天脔炙其实就是现代潮汕人的煏蚶,“煏”,潮州音读“迫”。
唐朝人刘恂在《岭表录异》中说蚶又叫瓦屋子:“以其壳上有棱如瓦垅,故名焉。壳中有肉,紫色而满腹,广人尤重之。多烧以荐酒,俗呼为‘天脔炙’。” 这烧蚶的方法,不同于常见的肉类烧烤,要隔着瓦片慢火烘炙,潮州人称之为“煏”,潮州音读“迫”。
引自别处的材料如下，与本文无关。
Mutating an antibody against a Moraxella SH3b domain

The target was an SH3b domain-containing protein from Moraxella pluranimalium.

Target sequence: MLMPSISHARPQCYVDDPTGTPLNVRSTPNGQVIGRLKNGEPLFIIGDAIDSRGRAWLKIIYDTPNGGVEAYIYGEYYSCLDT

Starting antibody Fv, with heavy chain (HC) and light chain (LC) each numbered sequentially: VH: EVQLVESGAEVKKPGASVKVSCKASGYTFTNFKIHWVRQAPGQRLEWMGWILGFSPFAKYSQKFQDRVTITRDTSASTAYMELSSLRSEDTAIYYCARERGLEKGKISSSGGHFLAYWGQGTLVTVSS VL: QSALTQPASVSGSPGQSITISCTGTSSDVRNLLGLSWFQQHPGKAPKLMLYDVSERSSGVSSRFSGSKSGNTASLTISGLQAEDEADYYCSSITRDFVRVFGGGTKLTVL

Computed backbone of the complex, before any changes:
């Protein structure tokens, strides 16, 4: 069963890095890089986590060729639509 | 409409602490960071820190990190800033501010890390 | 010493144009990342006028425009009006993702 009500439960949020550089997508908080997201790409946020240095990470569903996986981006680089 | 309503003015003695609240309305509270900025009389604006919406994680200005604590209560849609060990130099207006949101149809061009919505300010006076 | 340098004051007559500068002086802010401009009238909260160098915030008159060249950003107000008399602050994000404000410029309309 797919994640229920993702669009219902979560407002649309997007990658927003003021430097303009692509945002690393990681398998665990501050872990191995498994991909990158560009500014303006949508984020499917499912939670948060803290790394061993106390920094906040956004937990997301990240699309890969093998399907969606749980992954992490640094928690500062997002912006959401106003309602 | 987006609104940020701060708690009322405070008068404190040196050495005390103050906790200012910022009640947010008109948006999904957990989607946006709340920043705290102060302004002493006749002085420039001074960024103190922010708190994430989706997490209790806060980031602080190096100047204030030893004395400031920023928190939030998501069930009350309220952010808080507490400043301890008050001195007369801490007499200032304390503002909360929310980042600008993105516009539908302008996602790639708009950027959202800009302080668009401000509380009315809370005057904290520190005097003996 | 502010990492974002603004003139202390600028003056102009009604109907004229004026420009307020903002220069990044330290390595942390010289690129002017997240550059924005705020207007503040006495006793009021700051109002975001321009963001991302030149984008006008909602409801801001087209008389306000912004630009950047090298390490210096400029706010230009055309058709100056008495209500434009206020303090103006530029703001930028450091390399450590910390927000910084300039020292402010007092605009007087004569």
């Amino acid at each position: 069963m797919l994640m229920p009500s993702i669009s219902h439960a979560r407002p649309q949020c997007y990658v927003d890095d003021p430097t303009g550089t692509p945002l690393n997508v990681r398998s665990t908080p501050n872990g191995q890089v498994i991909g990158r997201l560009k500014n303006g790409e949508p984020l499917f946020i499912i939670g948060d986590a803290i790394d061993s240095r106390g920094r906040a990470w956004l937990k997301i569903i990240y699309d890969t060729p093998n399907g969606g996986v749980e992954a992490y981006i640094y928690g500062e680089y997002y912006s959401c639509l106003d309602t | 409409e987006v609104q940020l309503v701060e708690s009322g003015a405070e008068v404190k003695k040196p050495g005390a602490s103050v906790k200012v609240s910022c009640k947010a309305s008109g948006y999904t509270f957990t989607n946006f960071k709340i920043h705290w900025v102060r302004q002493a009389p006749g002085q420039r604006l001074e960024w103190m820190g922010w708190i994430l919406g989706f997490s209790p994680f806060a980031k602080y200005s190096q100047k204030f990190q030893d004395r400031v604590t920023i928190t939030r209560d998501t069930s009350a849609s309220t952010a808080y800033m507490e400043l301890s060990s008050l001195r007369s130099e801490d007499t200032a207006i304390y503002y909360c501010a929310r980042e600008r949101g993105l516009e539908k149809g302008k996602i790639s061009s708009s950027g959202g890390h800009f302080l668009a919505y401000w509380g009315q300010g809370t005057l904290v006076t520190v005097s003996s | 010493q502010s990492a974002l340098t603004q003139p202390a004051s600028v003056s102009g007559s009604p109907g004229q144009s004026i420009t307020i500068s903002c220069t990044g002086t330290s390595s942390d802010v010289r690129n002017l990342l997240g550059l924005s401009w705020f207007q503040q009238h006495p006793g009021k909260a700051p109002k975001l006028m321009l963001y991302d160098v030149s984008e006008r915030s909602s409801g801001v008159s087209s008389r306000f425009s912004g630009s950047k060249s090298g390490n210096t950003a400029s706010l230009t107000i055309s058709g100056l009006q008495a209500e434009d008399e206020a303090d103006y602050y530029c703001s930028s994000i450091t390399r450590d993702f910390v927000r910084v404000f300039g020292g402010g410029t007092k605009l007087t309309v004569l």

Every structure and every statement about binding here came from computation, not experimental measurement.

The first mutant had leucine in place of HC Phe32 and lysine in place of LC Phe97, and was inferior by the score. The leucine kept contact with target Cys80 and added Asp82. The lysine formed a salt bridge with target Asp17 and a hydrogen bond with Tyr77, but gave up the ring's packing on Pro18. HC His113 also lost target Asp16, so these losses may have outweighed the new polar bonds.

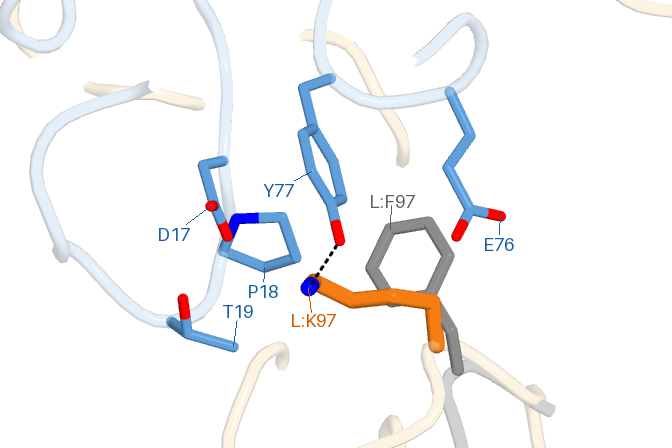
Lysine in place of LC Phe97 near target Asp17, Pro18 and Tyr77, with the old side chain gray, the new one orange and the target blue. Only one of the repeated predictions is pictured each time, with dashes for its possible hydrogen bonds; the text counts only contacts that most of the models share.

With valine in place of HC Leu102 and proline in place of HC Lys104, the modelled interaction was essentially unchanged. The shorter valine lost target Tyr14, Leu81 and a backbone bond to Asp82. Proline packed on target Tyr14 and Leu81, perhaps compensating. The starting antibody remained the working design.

《蔡澜逛菜栏·潮菜篇》中,蔡澜和嘉宾厨师Ricky一起在陈慈黉故居煏蚶。
在电视片《蔡澜逛菜栏·潮菜篇》中,有一组蔡澜和嘉宾厨师Ricky一起煏蚶的镜头,地点在被誉为岭南第一侨宅的陈慈黉故居。蔡澜先生不愧是美食与影视双栖的大行家,第一次去那里,拍摄前只是绕着房子转一转,就选中了设有“潮汕工夫茶馆”的那条火巷,又让人将陈列在门外的石磨搬进来当成桌子,在上面架炉煏蚶喝酒。于是一种非常奇妙的美感便产生了:古巷深处有明媚春光,斑驳的井围和墙壁紧连着贴有西班牙彩色瓷砖的旧式门楼,南越古老的美食“天脔炙”与穿着鲜艳服饰的当代美食家——对比是如此地强烈,而且时空仿佛都被打乱了。
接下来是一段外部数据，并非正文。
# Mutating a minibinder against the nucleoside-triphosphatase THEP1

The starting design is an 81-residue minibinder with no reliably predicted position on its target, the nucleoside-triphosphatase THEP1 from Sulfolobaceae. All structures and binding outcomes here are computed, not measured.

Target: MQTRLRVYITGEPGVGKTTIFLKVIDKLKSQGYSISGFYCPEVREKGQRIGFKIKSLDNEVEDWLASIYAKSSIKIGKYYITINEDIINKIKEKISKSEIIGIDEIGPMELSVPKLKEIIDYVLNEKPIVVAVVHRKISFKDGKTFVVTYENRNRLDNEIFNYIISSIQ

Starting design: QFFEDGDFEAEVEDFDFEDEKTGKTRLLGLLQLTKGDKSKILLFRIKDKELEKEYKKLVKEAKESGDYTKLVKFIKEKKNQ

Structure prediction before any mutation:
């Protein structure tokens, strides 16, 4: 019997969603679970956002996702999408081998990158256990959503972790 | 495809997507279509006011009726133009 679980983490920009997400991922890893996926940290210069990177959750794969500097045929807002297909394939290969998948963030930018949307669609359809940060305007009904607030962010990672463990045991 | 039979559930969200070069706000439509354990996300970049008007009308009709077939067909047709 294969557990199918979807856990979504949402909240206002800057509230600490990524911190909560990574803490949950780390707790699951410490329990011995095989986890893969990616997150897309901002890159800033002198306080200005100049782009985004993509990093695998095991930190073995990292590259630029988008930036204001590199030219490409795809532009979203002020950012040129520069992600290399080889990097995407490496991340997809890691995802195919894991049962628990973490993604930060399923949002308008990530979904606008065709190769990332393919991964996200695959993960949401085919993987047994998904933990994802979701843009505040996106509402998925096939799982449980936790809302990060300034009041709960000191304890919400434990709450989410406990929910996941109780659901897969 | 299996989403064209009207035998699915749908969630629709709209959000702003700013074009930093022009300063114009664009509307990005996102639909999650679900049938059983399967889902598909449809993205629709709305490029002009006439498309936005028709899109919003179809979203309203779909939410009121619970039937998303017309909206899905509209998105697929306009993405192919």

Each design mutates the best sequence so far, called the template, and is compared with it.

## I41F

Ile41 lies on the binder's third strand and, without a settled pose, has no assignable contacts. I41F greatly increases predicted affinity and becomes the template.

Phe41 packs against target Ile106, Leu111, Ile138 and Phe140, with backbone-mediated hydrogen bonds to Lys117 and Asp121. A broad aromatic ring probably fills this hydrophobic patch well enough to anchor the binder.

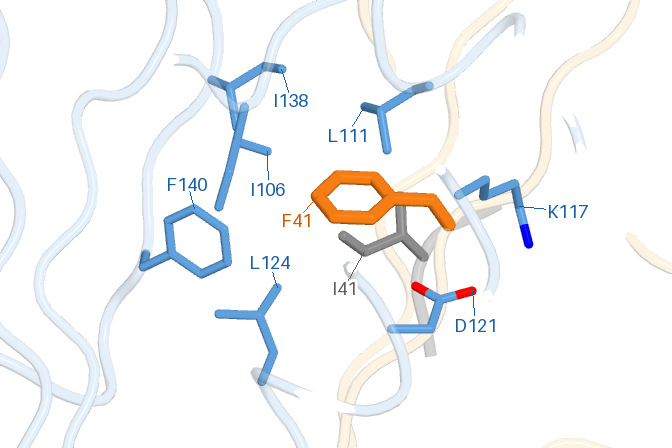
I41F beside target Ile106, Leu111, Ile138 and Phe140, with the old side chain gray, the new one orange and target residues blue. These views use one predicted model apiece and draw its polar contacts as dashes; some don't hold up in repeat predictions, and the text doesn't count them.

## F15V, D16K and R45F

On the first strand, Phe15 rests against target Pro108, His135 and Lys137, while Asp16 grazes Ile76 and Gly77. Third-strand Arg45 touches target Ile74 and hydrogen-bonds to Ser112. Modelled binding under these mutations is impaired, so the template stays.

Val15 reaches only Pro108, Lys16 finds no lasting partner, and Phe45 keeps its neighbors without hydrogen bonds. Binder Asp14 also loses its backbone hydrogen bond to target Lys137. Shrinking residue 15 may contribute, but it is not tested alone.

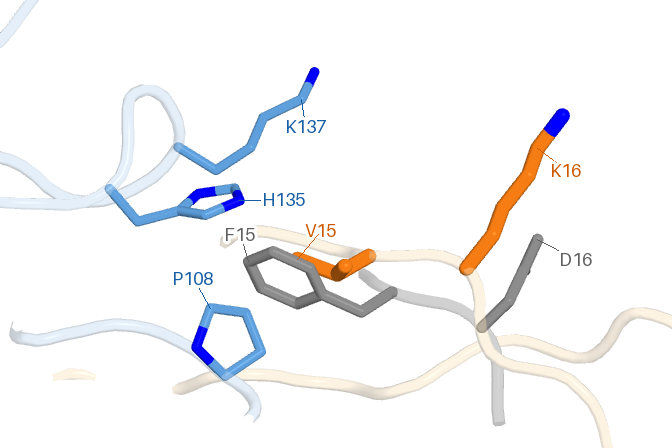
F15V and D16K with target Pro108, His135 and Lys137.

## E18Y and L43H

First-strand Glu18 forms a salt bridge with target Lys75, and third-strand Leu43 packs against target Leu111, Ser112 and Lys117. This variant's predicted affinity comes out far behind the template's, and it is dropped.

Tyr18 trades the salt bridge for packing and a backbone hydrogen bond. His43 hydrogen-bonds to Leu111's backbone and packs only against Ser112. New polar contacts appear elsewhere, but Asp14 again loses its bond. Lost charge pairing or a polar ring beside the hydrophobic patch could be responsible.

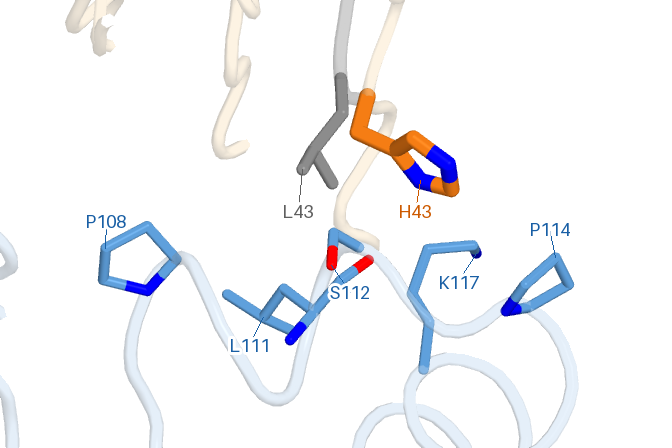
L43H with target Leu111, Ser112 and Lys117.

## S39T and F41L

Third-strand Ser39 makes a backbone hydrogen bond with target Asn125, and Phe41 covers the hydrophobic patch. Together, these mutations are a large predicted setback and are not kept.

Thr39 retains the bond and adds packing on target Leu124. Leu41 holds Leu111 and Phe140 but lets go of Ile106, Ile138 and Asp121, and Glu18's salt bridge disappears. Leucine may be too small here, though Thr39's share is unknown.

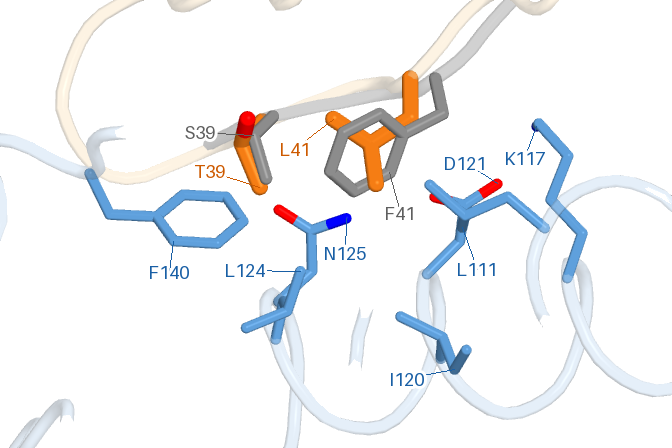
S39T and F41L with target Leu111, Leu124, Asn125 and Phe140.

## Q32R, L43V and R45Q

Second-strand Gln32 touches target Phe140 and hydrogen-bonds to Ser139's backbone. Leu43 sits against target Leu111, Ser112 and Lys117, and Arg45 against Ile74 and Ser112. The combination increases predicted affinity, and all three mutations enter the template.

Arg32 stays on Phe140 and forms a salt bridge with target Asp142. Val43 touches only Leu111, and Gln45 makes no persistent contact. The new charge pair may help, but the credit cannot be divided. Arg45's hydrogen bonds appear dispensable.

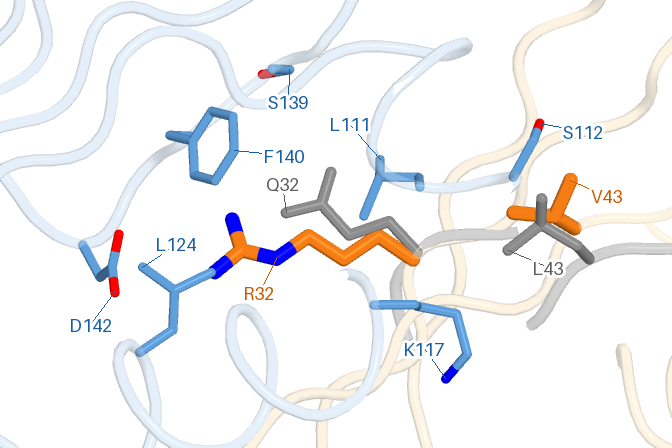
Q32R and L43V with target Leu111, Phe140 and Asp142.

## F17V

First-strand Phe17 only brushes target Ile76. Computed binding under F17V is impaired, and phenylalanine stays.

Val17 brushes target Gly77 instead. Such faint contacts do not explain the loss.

晚清诗人方澍《潮州杂咏》中也有诗句“举觞荐蚶瓦”,意为举杯饮酒推荐用煏蚶佐食。
举觞荐蚶瓦
可以这样说吧,食蚶是潮州人的一种很重要的民俗,在我见过的潮州地方志书中,几乎无一例外都提到了蚶。比如嘉庆《澄海县志》就说:“邑多种蚶为业,故有蚶场。”光绪《揭阳县续志》则说:“蚶……土人采苗种于海涂,谓之蚶田,苗即海中自生者……期至如收谷,以自生者为野蚶,亦可异也。”
珠蚶也美丽。
到1953年,潮汕共有蚶场8124亩,年产蚶达3532吨。其中,汕头珠池和饶平大澳蚶场所产称为“珠蚶”,名气最著;濠江中段所产赤沙蚶,也以肉红清甜酥脆著名。后来随着围海造田的加剧,大部分蚶场都已丧失。旧时“珠蚶”的蚶场现今变成了城市的新区,“珠蚶”之名已成绝响。
白灼是血蚶更常见的吃法。
潮汕人与蚶的亲密关系,还集中体现在,存在大量与蚶有关的方言俗语,举例来说:
歇后语“大头缀蚶——孬簸”,是说“大头”(中国绿螂)的壳很薄,假如与蚶一起摇簸只能落得壳破肉烂的下场,比喻做事要量力而行,不能不顾身家性命;
“大头蚶,开嘴就生虫”,形容说话不得体,开口尽是不吉利、不中听的话;
“大井蚶——开嘴就退镭(钱)”,原意是说产于牛田洋鮀浦的大井蚶质量很好,以致潮阳一些地方出产的蚶经常要冒充大井蚶招睐顾客。但潮阳口音与鮀浦口音相差很大,卖蚶的一开口自然就露馅,所卖的蚶也就会掉价。然而鮀浦大井这个地方,现今也早已是沧海变成桑田了;
“六月蚶——开嘴臭”同样用来形容没有教养,开口只说粗话;
“开嘴蚶,值无钱”,蚶开嘴就死了臭了,当然只能倒掉;
“凊水淋蚶——勿开嘴”,蚶要用开水烫才能开嘴,用冷水淋,蚶当然不行,形容事情做了跟没做一个样;
“蔫蚶臭鲑在人爱”,蔫蚶是指不新鲜已变质的血蚶,全句的意思是香臭随各人的品味习惯而有所偏好。
如果将蚶烫开嘴了,就会滋味全失。
至于“跋钱蚶壳起,做贼偷掖米”,是说赌钱这种恶习,多是小时候从赌蚶壳这种游戏发展起来的,就如做贼是从偷一把米起始一样。在潮汕的民俗中,蚶壳又被称为蚶壳钱。旧俗除夕团年饭家家户户都要吃蚶,吃完将蚶壳钱放在门边压岁。清明扫墓也要用蚶拜祭,祭毕吃蚶,并将蚶壳钱散布于祖先坟墓周围。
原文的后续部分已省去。